[Entries shown]

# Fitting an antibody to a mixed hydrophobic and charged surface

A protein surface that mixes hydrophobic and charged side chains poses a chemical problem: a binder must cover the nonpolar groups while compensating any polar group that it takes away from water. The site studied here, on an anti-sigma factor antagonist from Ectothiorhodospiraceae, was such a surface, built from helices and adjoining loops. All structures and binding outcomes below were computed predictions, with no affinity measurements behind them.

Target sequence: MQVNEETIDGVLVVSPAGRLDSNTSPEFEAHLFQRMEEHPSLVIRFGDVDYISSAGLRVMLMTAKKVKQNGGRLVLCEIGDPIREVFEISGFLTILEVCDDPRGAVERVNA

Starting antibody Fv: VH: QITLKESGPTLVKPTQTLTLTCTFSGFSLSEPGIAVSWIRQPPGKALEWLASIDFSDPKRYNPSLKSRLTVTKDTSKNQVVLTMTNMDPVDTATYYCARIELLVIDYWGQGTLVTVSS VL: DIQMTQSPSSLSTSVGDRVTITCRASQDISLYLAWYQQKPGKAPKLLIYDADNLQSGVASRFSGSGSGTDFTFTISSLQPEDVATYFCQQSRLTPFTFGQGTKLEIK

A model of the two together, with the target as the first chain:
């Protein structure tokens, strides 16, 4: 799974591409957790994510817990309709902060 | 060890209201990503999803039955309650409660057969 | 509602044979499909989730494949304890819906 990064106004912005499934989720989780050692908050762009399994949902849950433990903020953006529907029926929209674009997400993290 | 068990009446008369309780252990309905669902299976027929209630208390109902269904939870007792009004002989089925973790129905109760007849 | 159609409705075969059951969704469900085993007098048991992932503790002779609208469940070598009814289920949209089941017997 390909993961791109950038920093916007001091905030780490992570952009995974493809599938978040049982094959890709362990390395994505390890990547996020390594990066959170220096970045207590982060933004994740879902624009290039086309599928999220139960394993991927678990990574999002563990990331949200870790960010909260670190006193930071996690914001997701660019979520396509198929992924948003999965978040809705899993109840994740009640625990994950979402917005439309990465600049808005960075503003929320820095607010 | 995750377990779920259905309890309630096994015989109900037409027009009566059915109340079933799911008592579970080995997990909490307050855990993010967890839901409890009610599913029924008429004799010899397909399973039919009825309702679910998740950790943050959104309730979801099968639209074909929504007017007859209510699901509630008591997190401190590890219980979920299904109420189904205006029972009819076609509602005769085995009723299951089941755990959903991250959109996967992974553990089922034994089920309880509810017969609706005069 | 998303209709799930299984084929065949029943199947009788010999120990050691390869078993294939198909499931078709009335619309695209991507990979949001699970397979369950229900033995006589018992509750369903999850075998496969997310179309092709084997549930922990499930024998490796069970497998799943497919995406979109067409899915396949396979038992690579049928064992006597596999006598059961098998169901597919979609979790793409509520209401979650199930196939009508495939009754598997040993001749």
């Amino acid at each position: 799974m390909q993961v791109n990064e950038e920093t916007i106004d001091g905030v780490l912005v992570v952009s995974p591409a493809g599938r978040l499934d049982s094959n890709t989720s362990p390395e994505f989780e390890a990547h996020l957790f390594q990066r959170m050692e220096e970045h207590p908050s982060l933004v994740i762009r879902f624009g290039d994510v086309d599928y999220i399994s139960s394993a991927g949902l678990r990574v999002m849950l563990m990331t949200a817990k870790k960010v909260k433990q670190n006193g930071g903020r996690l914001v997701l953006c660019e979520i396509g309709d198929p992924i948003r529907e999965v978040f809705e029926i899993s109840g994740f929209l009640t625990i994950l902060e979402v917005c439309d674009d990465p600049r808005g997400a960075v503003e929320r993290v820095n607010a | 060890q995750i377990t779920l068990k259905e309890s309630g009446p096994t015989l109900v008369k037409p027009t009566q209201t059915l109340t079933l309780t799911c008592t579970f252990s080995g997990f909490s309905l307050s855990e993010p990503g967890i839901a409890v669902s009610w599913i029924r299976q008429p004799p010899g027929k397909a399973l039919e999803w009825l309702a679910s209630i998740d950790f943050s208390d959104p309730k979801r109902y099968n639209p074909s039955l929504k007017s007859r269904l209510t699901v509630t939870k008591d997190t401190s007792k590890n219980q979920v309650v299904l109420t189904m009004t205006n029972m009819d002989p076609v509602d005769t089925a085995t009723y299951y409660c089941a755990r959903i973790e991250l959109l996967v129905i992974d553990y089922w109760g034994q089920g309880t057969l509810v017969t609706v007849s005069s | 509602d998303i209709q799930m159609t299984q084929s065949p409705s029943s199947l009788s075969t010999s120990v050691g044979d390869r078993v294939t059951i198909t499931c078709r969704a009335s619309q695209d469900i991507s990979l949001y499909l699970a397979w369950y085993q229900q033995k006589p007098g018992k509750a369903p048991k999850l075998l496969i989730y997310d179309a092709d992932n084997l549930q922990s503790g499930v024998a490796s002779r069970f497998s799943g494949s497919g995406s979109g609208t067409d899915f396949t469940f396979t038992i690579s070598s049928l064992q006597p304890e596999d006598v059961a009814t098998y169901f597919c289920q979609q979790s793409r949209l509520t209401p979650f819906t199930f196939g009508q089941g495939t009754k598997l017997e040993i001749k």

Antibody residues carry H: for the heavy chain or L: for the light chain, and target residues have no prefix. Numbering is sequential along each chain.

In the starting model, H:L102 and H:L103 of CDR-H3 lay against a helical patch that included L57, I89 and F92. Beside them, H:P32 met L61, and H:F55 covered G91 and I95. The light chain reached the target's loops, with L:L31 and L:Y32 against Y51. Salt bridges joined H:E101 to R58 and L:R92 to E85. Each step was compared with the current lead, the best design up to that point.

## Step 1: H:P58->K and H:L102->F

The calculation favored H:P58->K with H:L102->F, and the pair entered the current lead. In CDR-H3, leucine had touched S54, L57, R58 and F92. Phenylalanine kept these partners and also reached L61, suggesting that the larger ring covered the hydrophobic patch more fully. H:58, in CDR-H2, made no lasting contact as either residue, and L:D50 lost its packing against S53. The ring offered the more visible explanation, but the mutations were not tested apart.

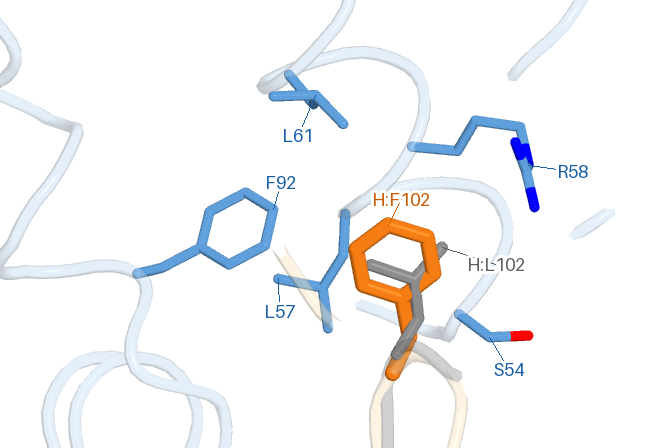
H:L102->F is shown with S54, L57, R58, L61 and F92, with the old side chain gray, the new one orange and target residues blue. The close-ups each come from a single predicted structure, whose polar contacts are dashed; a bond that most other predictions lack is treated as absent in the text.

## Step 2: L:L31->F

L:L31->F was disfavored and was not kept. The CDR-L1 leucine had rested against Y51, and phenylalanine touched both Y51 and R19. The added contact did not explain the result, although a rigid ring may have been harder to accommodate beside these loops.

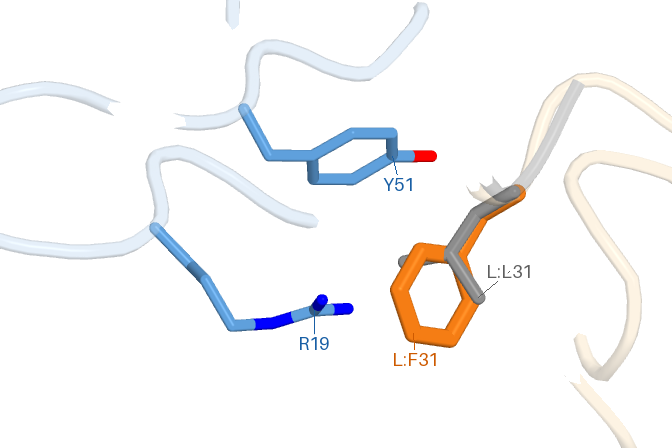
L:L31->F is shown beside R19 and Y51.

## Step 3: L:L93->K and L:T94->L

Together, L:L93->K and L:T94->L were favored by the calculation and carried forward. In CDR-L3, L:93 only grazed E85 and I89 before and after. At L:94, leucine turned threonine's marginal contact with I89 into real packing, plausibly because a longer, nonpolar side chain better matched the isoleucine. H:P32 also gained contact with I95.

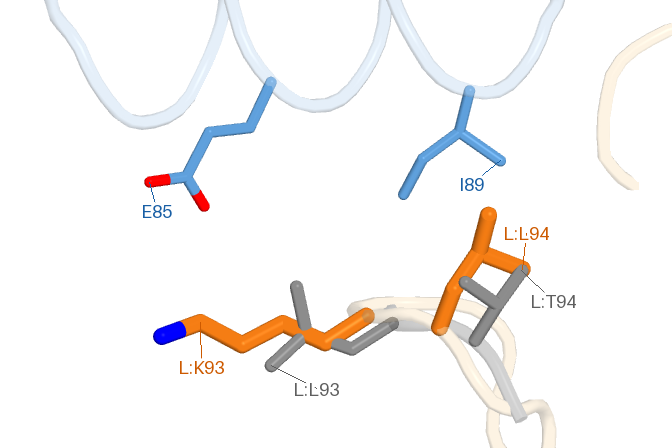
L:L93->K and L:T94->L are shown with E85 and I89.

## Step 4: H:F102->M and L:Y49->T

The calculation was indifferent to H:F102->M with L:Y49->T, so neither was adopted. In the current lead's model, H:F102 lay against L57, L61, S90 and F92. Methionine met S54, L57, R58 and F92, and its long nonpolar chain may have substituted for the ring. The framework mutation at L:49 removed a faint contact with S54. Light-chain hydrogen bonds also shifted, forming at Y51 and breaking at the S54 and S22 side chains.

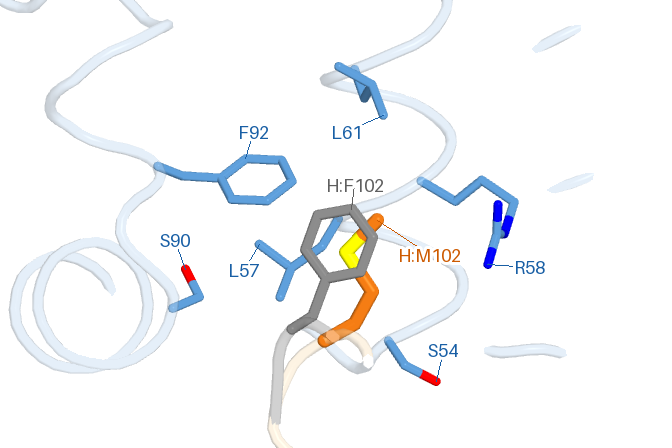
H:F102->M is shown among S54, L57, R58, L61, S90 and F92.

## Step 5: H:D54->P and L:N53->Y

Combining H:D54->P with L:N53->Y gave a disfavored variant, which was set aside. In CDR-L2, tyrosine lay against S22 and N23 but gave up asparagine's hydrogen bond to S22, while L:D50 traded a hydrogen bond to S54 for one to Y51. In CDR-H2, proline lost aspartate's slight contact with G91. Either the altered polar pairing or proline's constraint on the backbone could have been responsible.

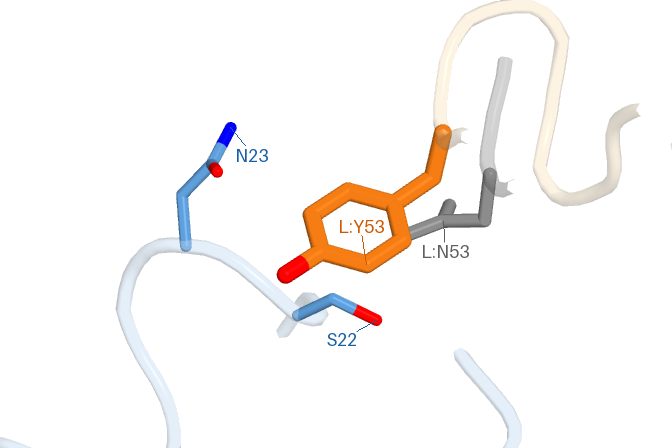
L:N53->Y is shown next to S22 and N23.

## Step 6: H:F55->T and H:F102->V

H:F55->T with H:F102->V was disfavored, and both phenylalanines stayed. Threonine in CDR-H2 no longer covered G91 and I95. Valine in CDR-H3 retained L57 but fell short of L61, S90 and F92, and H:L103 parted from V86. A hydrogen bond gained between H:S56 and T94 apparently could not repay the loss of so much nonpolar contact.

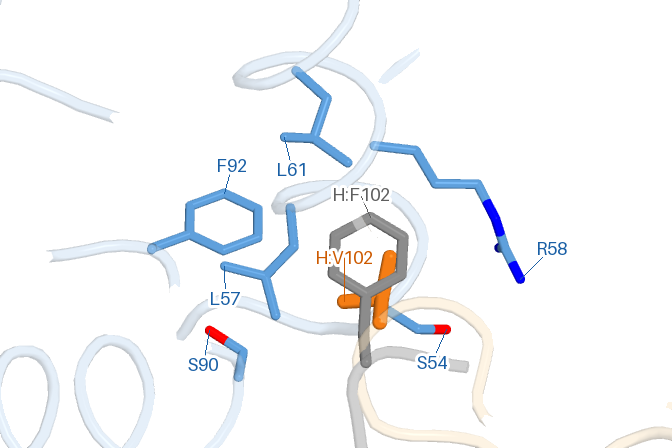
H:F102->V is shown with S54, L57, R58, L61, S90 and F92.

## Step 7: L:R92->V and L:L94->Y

[What you should do]
What you give back should be exactly the lines of the data above from the line with "In the starting" through the line with "The calculation favored", both of those included, and nothing more.

[Exercise result]
In the starting model, H:L102 and H:L103 of CDR-H3 lay against a helical patch that included L57, I89 and F92. Beside them, H:P32 met L61, and H:F55 covered G91 and I95. The light chain reached the target's loops, with L:L31 and L:Y32 against Y51. Salt bridges joined H:E101 to R58 and L:R92 to E85. Each step was compared with the current lead, the best design up to that point.

## Step 1: H:P58->K and H:L102->F

The calculation favored H:P58->K with H:L102->F, and the pair entered the current lead. In CDR-H3, leucine had touched S54, L57, R58 and F92. Phenylalanine kept these partners and also reached L61, suggesting that the larger ring covered the hydrophobic patch more fully. H:58, in CDR-H2, made no lasting contact as either residue, and L:D50 lost its packing against S53. The ring offered the more visible explanation, but the mutations were not tested apart.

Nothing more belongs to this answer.